TASK GOAL: Locate the line that contains "The target was" in the entries below, then repeat it and every following line through the line that contains "Co-folded model of", exactly, and no others.
── EXERCISE INPUT
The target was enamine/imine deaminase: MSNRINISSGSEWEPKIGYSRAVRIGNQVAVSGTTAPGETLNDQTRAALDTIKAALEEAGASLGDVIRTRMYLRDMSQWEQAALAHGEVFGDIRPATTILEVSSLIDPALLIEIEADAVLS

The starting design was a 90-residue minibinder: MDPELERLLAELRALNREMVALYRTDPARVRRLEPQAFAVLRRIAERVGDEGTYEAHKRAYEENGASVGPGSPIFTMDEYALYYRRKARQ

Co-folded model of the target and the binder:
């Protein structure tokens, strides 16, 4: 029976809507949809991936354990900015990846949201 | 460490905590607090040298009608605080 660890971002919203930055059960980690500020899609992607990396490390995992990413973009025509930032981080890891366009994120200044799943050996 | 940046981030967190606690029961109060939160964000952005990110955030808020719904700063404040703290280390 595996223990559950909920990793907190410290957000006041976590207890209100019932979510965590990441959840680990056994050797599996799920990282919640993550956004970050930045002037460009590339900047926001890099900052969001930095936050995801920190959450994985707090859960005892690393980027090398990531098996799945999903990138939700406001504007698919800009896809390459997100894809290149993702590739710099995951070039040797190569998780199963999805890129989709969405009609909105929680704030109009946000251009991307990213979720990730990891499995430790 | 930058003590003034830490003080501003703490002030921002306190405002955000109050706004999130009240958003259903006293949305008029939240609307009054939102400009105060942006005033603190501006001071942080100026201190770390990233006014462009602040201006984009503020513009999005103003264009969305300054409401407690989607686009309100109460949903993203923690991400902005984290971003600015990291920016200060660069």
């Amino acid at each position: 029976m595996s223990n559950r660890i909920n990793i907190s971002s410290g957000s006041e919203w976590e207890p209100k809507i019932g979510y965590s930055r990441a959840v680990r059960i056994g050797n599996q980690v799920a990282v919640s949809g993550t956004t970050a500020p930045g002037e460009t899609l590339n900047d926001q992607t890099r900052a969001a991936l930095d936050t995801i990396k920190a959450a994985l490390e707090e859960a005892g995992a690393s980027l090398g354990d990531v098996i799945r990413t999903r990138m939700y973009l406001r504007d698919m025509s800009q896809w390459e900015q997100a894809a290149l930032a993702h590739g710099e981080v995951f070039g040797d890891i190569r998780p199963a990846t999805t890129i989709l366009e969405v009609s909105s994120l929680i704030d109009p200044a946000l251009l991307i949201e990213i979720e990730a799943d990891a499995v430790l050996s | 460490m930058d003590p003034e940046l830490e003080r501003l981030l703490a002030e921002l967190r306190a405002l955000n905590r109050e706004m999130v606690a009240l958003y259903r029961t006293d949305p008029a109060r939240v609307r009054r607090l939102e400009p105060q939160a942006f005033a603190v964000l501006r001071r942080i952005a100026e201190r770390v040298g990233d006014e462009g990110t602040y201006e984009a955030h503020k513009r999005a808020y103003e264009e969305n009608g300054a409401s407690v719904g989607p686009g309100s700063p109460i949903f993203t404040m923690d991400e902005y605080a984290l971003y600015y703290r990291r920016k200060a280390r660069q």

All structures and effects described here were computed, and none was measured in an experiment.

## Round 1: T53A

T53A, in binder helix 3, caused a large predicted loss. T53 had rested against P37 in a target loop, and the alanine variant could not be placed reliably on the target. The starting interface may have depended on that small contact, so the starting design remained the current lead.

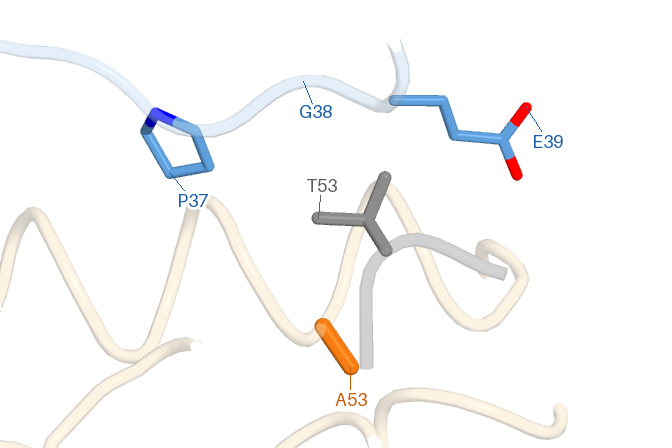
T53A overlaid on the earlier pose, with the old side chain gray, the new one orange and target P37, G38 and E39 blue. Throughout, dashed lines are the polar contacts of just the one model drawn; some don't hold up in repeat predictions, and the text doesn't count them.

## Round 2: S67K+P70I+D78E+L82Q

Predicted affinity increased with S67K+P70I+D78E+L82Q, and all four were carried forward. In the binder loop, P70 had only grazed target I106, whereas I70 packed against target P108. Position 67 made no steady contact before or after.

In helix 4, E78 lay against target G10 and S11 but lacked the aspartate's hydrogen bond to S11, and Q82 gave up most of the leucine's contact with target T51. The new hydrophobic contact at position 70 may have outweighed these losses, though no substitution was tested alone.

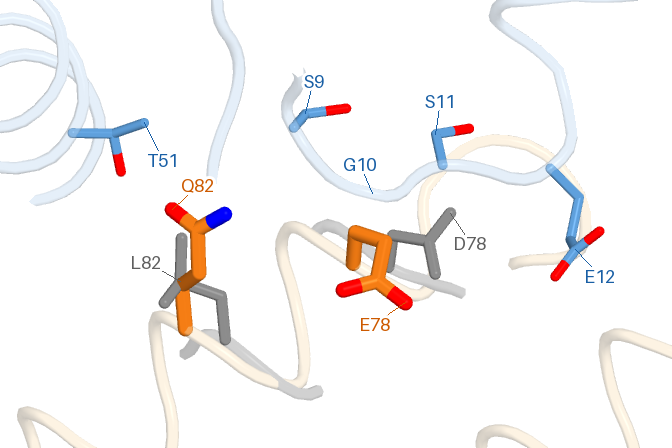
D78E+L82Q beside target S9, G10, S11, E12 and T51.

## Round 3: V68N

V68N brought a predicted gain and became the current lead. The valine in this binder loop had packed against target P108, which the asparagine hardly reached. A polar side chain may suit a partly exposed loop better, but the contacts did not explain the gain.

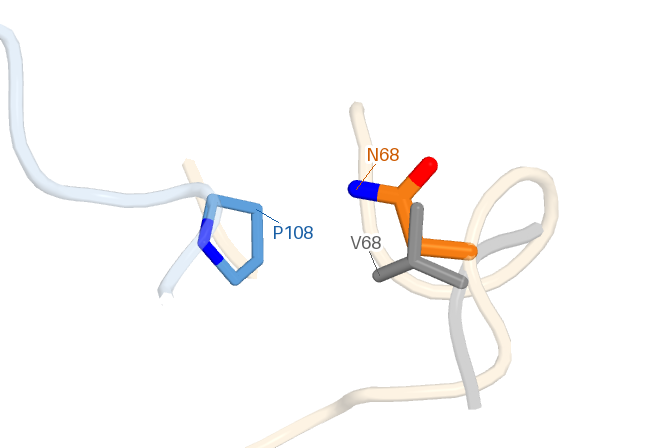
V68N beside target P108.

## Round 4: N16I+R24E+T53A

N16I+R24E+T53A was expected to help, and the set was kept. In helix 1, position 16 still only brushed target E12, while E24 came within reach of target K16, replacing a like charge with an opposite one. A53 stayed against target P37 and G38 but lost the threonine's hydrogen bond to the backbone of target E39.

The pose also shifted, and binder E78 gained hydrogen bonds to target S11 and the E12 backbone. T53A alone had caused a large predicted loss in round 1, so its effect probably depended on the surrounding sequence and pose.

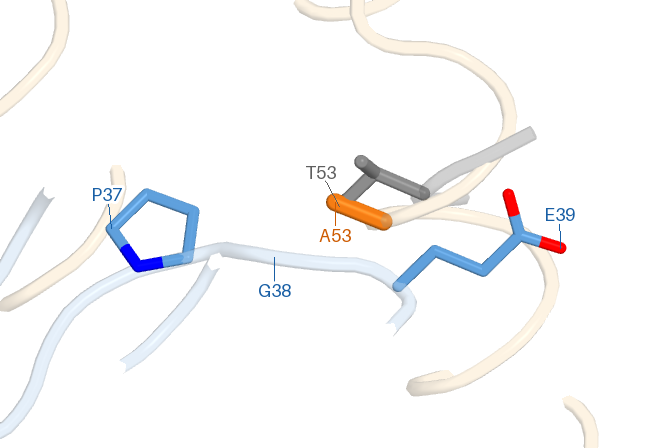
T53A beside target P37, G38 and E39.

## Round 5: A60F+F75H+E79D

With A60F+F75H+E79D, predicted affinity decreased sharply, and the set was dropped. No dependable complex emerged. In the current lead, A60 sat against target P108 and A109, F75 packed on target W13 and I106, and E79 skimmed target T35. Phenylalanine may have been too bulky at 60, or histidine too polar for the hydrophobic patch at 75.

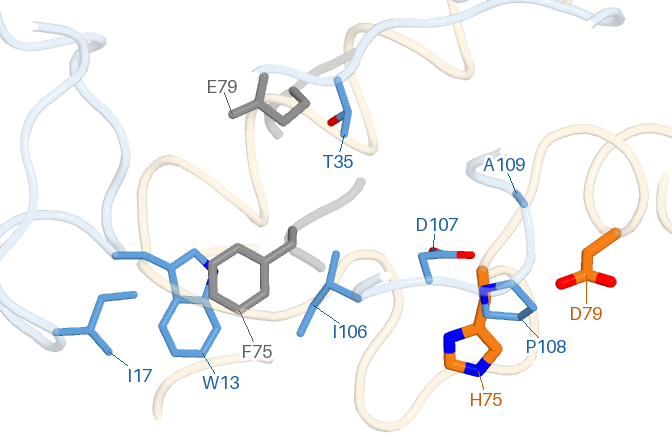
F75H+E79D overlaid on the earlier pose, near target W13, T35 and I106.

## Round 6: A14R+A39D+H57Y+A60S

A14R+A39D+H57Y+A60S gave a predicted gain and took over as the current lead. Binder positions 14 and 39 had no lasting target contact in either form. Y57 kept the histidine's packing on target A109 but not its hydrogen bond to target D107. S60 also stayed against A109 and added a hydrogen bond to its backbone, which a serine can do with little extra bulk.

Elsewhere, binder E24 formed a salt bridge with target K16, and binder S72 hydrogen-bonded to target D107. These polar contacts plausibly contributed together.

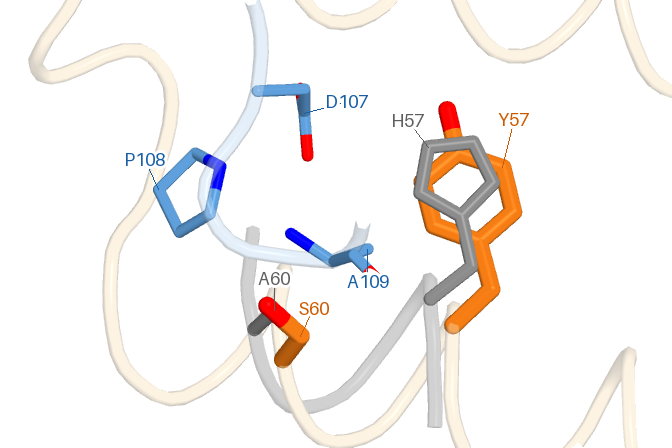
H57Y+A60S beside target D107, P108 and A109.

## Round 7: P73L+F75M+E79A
────
── EXERCISE INPUT
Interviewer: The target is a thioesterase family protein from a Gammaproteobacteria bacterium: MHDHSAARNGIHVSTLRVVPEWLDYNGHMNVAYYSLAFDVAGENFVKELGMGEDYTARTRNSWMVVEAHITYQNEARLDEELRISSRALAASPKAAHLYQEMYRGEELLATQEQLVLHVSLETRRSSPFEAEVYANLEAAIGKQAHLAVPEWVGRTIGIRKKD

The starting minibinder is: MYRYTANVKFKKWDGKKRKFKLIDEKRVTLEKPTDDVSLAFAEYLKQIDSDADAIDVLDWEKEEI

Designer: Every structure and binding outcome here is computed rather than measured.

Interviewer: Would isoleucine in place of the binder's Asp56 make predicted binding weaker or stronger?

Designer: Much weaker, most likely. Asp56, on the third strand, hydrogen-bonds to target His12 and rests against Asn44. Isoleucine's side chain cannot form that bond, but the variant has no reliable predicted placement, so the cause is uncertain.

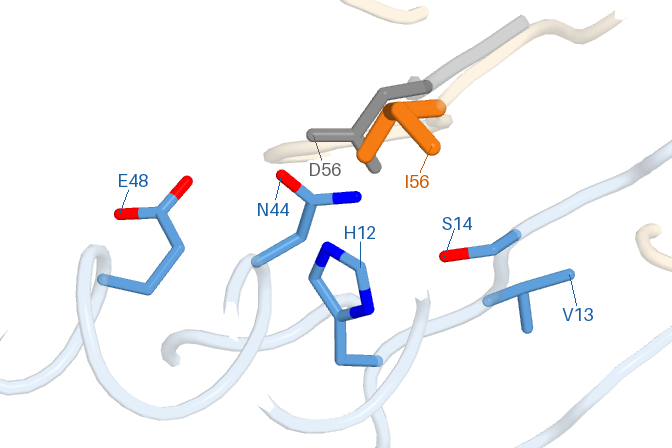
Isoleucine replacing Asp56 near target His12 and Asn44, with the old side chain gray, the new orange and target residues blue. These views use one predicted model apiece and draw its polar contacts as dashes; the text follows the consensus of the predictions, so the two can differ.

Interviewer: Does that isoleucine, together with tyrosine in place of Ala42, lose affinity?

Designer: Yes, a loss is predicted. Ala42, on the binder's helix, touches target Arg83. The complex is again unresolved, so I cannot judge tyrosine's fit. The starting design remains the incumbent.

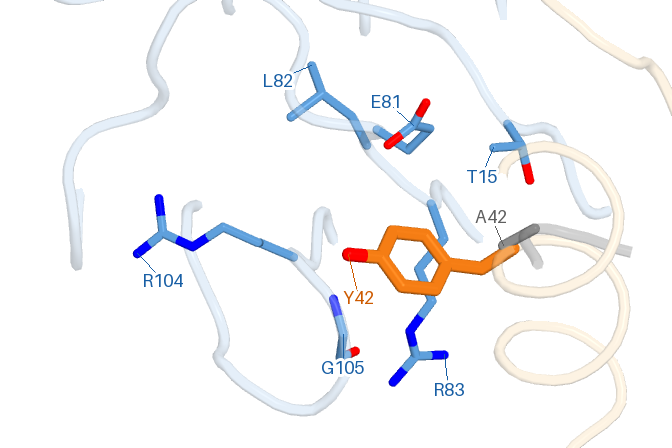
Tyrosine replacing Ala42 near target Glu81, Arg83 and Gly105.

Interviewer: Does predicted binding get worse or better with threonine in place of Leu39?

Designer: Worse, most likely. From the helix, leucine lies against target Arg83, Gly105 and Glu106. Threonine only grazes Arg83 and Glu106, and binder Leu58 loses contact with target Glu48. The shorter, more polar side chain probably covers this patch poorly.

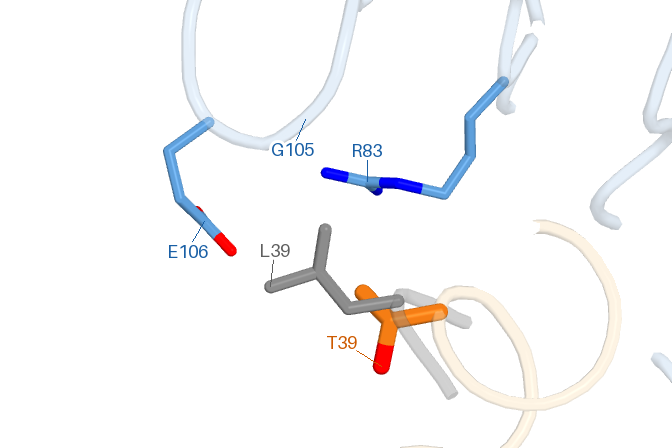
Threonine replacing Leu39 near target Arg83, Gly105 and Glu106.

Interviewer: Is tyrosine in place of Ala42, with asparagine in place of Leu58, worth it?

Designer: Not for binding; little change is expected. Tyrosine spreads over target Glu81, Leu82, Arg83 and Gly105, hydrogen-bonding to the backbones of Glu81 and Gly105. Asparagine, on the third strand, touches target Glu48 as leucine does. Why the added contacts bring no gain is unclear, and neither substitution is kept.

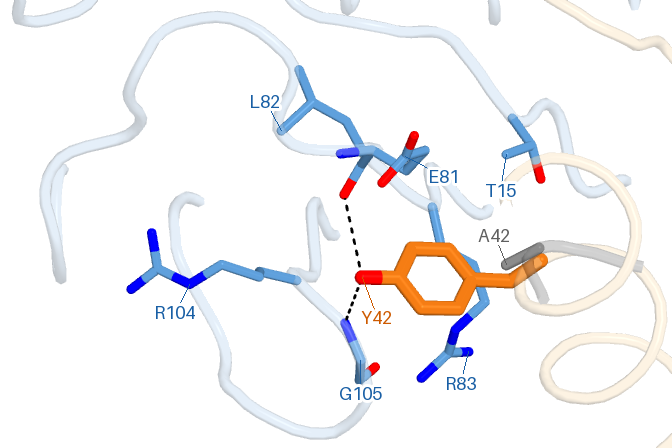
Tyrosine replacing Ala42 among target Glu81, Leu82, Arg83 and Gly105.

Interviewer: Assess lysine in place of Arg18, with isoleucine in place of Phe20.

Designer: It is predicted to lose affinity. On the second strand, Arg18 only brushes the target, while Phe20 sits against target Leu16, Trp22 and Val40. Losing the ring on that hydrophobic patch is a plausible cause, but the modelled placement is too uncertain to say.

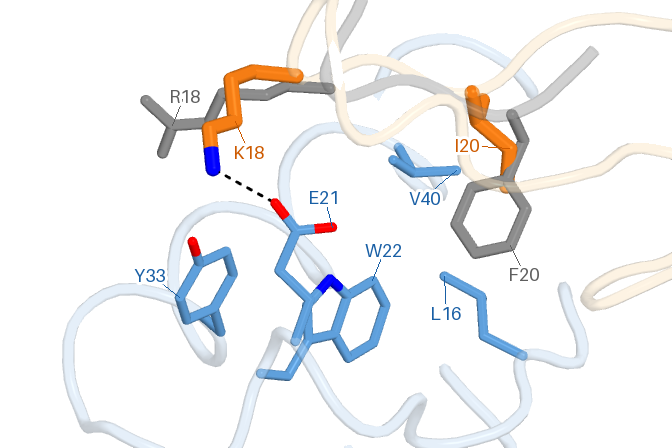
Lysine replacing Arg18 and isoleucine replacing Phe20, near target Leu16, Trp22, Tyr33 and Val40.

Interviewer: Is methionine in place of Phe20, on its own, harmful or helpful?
────
── EXERCISE INPUT
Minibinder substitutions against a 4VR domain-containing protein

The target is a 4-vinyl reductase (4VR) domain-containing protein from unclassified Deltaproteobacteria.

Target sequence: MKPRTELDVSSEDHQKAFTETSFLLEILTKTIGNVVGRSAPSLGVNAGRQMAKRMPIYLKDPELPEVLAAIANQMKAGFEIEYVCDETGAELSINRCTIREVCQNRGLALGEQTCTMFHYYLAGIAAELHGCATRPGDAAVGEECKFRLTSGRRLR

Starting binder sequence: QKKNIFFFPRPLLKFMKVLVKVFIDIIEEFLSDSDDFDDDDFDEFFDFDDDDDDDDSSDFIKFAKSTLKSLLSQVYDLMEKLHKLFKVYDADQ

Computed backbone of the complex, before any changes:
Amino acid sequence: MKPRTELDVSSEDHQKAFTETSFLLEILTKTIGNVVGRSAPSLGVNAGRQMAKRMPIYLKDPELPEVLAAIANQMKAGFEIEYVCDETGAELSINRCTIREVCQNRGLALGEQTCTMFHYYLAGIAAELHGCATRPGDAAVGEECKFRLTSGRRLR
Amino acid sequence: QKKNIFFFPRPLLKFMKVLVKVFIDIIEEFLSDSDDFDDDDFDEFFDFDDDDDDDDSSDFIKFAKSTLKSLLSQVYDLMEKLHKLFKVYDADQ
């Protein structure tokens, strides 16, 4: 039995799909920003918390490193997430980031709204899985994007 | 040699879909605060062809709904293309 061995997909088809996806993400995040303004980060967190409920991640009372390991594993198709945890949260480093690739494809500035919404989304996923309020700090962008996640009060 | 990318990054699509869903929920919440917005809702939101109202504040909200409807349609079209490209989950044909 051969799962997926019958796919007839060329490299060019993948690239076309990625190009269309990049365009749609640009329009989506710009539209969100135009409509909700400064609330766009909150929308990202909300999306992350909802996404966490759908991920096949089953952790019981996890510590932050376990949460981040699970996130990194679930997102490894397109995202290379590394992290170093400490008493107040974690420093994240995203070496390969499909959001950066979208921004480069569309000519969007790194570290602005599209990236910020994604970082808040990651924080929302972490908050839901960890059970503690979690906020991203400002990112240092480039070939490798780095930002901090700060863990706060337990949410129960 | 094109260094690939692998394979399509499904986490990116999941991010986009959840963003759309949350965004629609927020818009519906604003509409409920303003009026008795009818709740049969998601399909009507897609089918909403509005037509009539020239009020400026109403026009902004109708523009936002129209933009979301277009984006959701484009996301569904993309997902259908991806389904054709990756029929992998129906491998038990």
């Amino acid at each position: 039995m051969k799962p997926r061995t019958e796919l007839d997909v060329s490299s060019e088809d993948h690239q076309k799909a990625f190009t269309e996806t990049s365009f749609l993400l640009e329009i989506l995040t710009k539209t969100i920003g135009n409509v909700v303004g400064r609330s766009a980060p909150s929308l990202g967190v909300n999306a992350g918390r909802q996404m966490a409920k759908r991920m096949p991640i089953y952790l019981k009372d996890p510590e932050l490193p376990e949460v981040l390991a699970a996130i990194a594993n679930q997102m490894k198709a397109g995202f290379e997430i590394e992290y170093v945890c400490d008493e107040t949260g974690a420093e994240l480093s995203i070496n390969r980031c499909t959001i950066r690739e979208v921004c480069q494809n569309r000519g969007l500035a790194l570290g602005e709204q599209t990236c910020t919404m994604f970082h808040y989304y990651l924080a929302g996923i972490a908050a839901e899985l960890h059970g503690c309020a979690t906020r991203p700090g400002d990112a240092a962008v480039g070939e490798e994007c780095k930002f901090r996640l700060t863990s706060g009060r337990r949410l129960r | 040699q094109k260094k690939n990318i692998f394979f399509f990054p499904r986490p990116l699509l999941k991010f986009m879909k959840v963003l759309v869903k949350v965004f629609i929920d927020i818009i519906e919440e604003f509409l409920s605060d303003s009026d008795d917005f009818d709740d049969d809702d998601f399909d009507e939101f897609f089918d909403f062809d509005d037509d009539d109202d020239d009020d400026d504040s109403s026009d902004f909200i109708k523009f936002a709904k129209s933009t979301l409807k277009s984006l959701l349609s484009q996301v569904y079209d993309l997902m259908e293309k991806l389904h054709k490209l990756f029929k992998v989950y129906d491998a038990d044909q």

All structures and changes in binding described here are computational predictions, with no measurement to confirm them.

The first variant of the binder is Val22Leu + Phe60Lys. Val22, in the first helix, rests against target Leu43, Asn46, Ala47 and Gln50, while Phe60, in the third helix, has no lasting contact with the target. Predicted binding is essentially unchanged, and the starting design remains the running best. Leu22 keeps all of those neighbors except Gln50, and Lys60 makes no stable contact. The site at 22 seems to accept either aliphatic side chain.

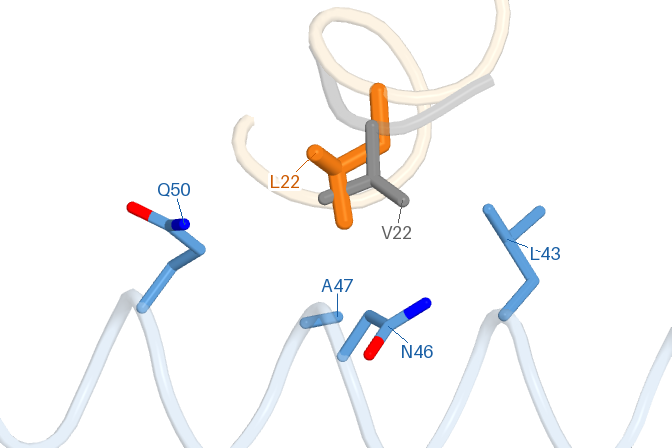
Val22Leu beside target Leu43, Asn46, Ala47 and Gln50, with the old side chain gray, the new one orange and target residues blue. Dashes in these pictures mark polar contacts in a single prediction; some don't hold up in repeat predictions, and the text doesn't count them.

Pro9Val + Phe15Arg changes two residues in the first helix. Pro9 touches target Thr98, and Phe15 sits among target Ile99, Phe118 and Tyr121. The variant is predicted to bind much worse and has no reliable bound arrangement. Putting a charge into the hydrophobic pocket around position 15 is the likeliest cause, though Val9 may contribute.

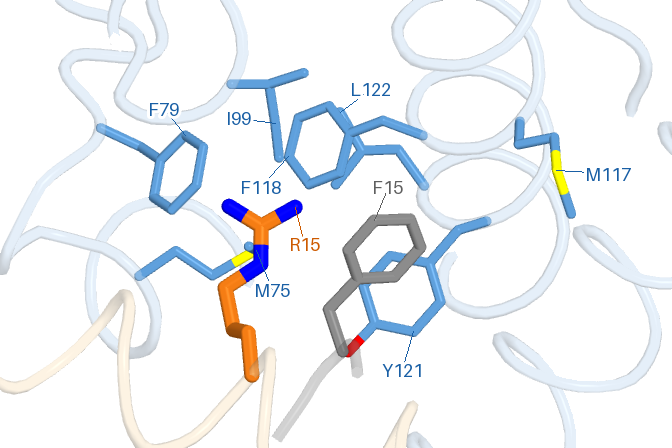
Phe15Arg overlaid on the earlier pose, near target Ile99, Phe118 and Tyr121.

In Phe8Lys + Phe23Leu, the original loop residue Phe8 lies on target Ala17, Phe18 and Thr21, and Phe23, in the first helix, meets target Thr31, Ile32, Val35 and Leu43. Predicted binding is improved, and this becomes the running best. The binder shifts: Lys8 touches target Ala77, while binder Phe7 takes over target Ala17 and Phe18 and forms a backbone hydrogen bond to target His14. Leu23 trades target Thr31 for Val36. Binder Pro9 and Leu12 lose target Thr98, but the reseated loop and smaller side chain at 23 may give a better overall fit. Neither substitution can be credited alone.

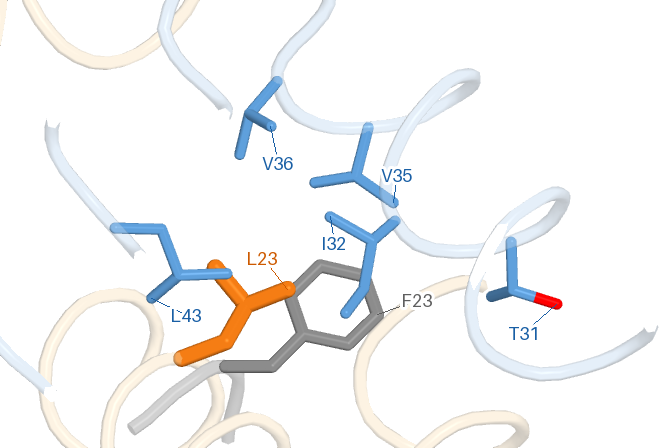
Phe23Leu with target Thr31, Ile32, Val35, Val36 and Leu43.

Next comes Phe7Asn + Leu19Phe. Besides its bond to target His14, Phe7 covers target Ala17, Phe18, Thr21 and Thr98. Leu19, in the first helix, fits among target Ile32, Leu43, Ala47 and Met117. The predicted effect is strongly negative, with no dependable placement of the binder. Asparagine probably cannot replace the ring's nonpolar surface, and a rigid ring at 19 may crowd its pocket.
────
WRITTEN REPLY:
The target was enamine/imine deaminase: MSNRINISSGSEWEPKIGYSRAVRIGNQVAVSGTTAPGETLNDQTRAALDTIKAALEEAGASLGDVIRTRMYLRDMSQWEQAALAHGEVFGDIRPATTILEVSSLIDPALLIEIEADAVLS

The starting design was a 90-residue minibinder: MDPELERLLAELRALNREMVALYRTDPARVRRLEPQAFAVLRRIAERVGDEGTYEAHKRAYEENGASVGPGSPIFTMDEYALYYRRKARQ

Co-folded model of the target and the binder:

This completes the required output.